> [INSTRUCTIONS TO FOLLOW]: Every line that holds the word "with" needs to be copied from the data below.
*** INFORMATION GIVEN ***
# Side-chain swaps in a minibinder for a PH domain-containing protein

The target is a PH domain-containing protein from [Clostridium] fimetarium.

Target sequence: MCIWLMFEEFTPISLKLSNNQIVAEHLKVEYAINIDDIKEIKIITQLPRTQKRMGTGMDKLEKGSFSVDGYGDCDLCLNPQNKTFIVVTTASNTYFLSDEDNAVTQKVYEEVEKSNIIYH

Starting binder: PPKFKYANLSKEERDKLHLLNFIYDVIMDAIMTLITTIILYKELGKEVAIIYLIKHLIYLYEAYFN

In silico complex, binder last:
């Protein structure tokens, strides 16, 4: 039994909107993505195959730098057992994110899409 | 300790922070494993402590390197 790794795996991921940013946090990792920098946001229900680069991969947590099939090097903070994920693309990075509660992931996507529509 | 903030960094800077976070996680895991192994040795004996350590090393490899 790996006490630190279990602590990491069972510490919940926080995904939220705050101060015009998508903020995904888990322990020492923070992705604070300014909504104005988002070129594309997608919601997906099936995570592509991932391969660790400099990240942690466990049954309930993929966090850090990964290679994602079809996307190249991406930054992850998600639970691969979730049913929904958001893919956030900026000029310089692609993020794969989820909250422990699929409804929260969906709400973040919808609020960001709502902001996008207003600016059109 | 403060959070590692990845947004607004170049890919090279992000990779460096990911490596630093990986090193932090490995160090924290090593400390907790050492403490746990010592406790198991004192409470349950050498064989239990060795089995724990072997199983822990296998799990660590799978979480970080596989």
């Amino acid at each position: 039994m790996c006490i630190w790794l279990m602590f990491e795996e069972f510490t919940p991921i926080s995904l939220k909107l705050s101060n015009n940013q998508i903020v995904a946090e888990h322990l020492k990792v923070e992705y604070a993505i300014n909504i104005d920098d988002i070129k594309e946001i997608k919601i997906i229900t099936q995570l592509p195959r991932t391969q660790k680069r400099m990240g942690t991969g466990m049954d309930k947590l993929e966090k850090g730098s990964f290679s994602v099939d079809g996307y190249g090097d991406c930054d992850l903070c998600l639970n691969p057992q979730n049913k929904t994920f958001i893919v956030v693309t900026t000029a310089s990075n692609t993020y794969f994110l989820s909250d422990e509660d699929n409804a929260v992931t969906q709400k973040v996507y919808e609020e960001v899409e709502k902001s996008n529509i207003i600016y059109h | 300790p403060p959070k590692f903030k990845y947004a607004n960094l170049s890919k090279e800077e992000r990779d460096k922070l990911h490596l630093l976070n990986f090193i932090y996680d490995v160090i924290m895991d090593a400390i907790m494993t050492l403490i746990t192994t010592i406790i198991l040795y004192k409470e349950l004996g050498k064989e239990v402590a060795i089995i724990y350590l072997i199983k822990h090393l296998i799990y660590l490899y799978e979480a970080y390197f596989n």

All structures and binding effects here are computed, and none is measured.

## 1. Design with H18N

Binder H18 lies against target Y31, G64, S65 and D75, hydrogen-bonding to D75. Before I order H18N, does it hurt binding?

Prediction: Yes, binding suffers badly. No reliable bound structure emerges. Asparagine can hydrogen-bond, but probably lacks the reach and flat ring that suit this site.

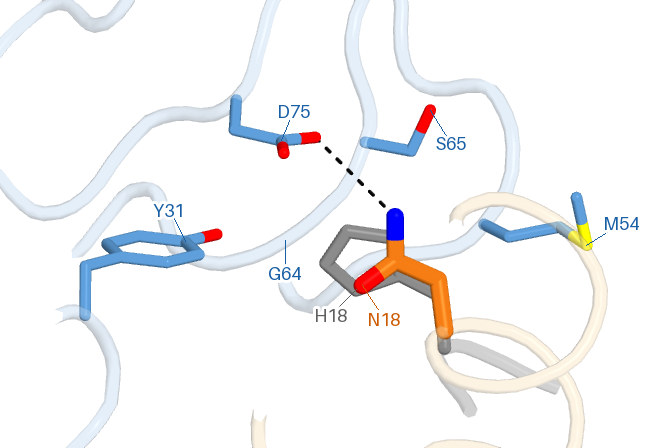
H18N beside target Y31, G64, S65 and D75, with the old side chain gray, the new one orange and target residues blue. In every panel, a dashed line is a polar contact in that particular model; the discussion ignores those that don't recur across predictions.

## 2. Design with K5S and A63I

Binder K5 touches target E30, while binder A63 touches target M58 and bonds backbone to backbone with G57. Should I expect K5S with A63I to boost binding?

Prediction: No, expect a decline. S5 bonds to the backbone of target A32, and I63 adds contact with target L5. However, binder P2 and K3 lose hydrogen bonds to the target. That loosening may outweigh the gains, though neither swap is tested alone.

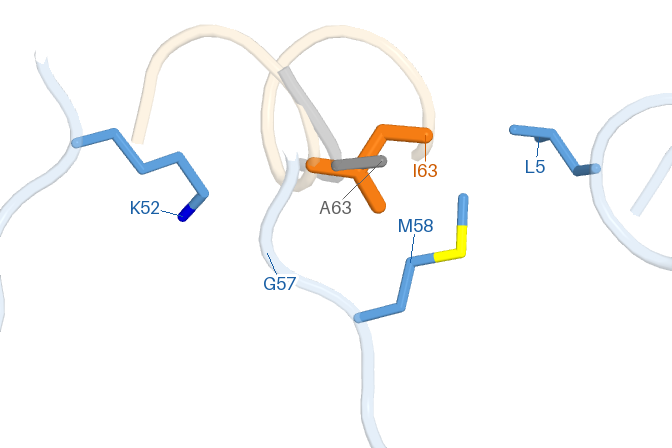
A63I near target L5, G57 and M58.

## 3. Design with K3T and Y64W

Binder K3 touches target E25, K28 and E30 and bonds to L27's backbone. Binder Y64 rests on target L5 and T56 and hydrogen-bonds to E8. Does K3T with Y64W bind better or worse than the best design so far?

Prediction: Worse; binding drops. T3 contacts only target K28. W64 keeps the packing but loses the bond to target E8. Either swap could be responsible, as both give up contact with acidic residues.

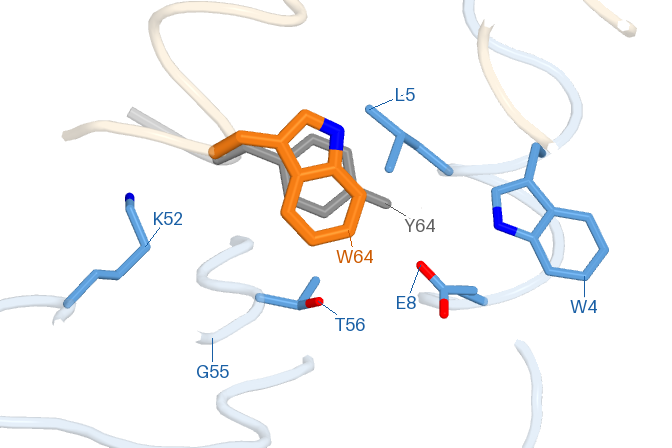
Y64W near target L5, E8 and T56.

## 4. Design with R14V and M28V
*** End of INFORMATION GIVEN ***
> [TASK SOLUTION]:
## 1. Design with H18N
H18N beside target Y31, G64, S65 and D75, with the old side chain gray, the new one orange and target residues blue. In every panel, a dashed line is a polar contact in that particular model; the discussion ignores those that don't recur across predictions.
## 2. Design with K5S and A63I
Binder K5 touches target E30, while binder A63 touches target M58 and bonds backbone to backbone with G57. Should I expect K5S with A63I to boost binding?
Prediction: No, expect a decline. S5 bonds to the backbone of target A32, and I63 adds contact with target L5. However, binder P2 and K3 lose hydrogen bonds to the target. That loosening may outweigh the gains, though neither swap is tested alone.
## 3. Design with K3T and Y64W
Binder K3 touches target E25, K28 and E30 and bonds to L27's backbone. Binder Y64 rests on target L5 and T56 and hydrogen-bonds to E8. Does K3T with Y64W bind better or worse than the best design so far?
Prediction: Worse; binding drops. T3 contacts only target K28. W64 keeps the packing but loses the bond to target E8. Either swap could be responsible, as both give up contact with acidic residues.
## 4. Design with R14V and M28V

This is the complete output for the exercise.